Repair after distancing
“I went into fix-it mode earlier because I was overwhelmed. I do want to understand your feelings. Can we try again?”
If You Love a Type A Thinker (Partner/Friend Guide)
Lead with safety, not intensity. Gentle voice, slower pace, soft eyes.
Ask consent for depth. “Is now a good time for feelings or should we pick later?”
Offer choices. “Do you want me to listen, reflect, or help plan?”
Appreciate competence out loud. Then add, “You don’t have to hold it all alone with me.”
Protect their dignity. Public pressure or surprise vulnerability often backfires.
When You’re a Clinician Working with Type A
Pace affect carefully. Pair any emotion expansion with strong orientation (room, chair, feet, breath).
Track the body. Note micro-signs: swallow, jaw set, breath hold → name them with curiosity.
Validate the strategy. “Staying composed kept you safe. We’re not taking that away; we’re adding range.”
Integrate cognitive strengths. Use collaborative case formulation, values clarification, and graded experiments.
Therapeutic aim: from compulsive control to chosen containment; from performing okay to feeling okay.
A Gentle Self-Assessment
Which statements fit most, sometimes, or rarely?
I learn other people’s needs quickly; mine take effort to notice.
I prefer conversations with a plan and outcome.
Intense emotion (mine or others’) makes my mind go blank or critical.
I’m proud of being low-maintenance—and I feel unseen when no one checks in.
It’s easier to do more than to ask for help.
Compliments bounce off; criticism sticks.
Rest feels less safe than productivity.
If you said “most” to 4+ items, you likely run a Type A strategy under stress.
30-Day Practice Plan to Expand Your Range
Week 1 — Notice & Name
Daily: 2 minutes of exhale-lengthening + 1 interoception check.
Journal prompt (3 lines max): Where did I say I was fine when I wasn’t? What one word fits how I actually felt?
Week 2 — Share Small
Once every other day, name a sensation + emotion to a safe person.

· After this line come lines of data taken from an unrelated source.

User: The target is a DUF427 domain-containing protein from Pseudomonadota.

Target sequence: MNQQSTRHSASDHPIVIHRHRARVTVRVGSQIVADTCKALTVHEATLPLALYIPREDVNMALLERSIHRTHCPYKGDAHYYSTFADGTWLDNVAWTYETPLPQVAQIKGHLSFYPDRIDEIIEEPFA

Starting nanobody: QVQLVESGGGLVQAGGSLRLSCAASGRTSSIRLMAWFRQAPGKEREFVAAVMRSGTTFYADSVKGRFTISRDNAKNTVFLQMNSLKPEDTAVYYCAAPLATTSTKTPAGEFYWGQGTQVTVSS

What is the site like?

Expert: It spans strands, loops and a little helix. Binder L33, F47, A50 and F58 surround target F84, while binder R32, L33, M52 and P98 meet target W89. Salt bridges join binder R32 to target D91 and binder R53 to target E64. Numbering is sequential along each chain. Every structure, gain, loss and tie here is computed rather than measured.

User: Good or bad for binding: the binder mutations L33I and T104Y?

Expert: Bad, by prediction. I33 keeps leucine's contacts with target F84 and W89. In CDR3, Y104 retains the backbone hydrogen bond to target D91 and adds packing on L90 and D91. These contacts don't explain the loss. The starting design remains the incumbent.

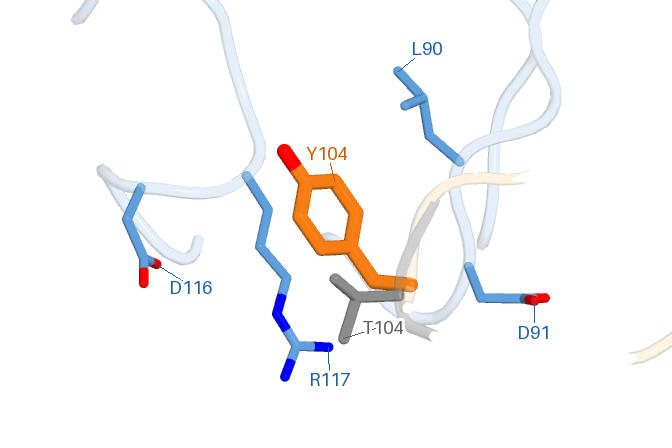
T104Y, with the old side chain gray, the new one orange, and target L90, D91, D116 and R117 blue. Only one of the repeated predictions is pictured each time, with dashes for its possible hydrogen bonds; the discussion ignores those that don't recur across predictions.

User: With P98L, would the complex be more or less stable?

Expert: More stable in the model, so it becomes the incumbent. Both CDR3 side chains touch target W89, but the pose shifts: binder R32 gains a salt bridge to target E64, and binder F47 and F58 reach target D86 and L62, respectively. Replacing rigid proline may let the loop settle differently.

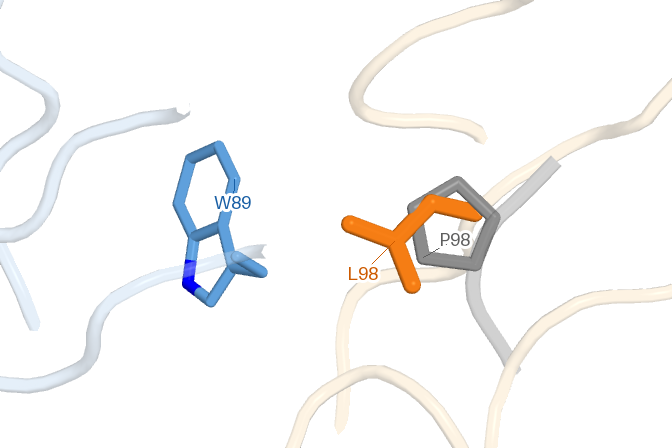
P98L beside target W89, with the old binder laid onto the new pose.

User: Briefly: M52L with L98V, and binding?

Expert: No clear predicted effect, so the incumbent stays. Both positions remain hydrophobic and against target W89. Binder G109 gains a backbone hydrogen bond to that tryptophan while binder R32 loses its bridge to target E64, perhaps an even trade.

Swap one solution with one reflection: “I hear you,” “That sounds heavy,” “I’m with you.”
Week 3 — Receive
Ask for one piece of help you could technically do alone. Let it be slightly uncomfortable.
After receiving, practice the sentence: “Thank you, that mattered.”
Week 4 — Rest as Exposure
Schedule two 10-minute rests (no phone, no task). Track body sensations, not productivity guilt.
Relationship repatterning: Initiate one conversation about your needs or preferences. Keep it simple.
What Healing Feels Like from the Inside
Feelings show up earlier and quieter (not as headaches at 10 PM).
Control shifts from must to choice.
You can stay in the room—body and mind—when emotions rise.
Competence remains, but connection doesn’t require you to disappear.
Myths vs. Truths
Myth: “I’m just not emotional.”
Truth: Your nervous system learned to down-regulate emotion to protect attachment.
Myth: “If I open up, I’ll lose control.”
Truth: With pacing and support, emotion increases precision; it doesn’t erase skills.
Myth: “Needing help makes me weak.”
Truth: Selective reliance is a hallmark of secure functioning.
When to Consider Therapy
You can’t feel joy, only relief.
Your body is doing the protesting (insomnia, pain, digestive issues) while your mouth still says “I’m fine.”
Partners/friends call you distant even when you’re trying.
You swing between hyper-competence and quiet collapse.
Therapy offers a laboratory for new experiences: feeling a little more, sooner, with someone who keeps pace with your system. The destination isn’t more drama—it’s more freedom.
Closing
Type A strategies are acts of love your younger self offered to keep you safe. You don’t need to tear them down. You can thank them—and then teach your body a new rule: “I can feel and still be safe.” When thought and feeling travel together, you don’t lose your edge. You gain a life you can feel from the inside.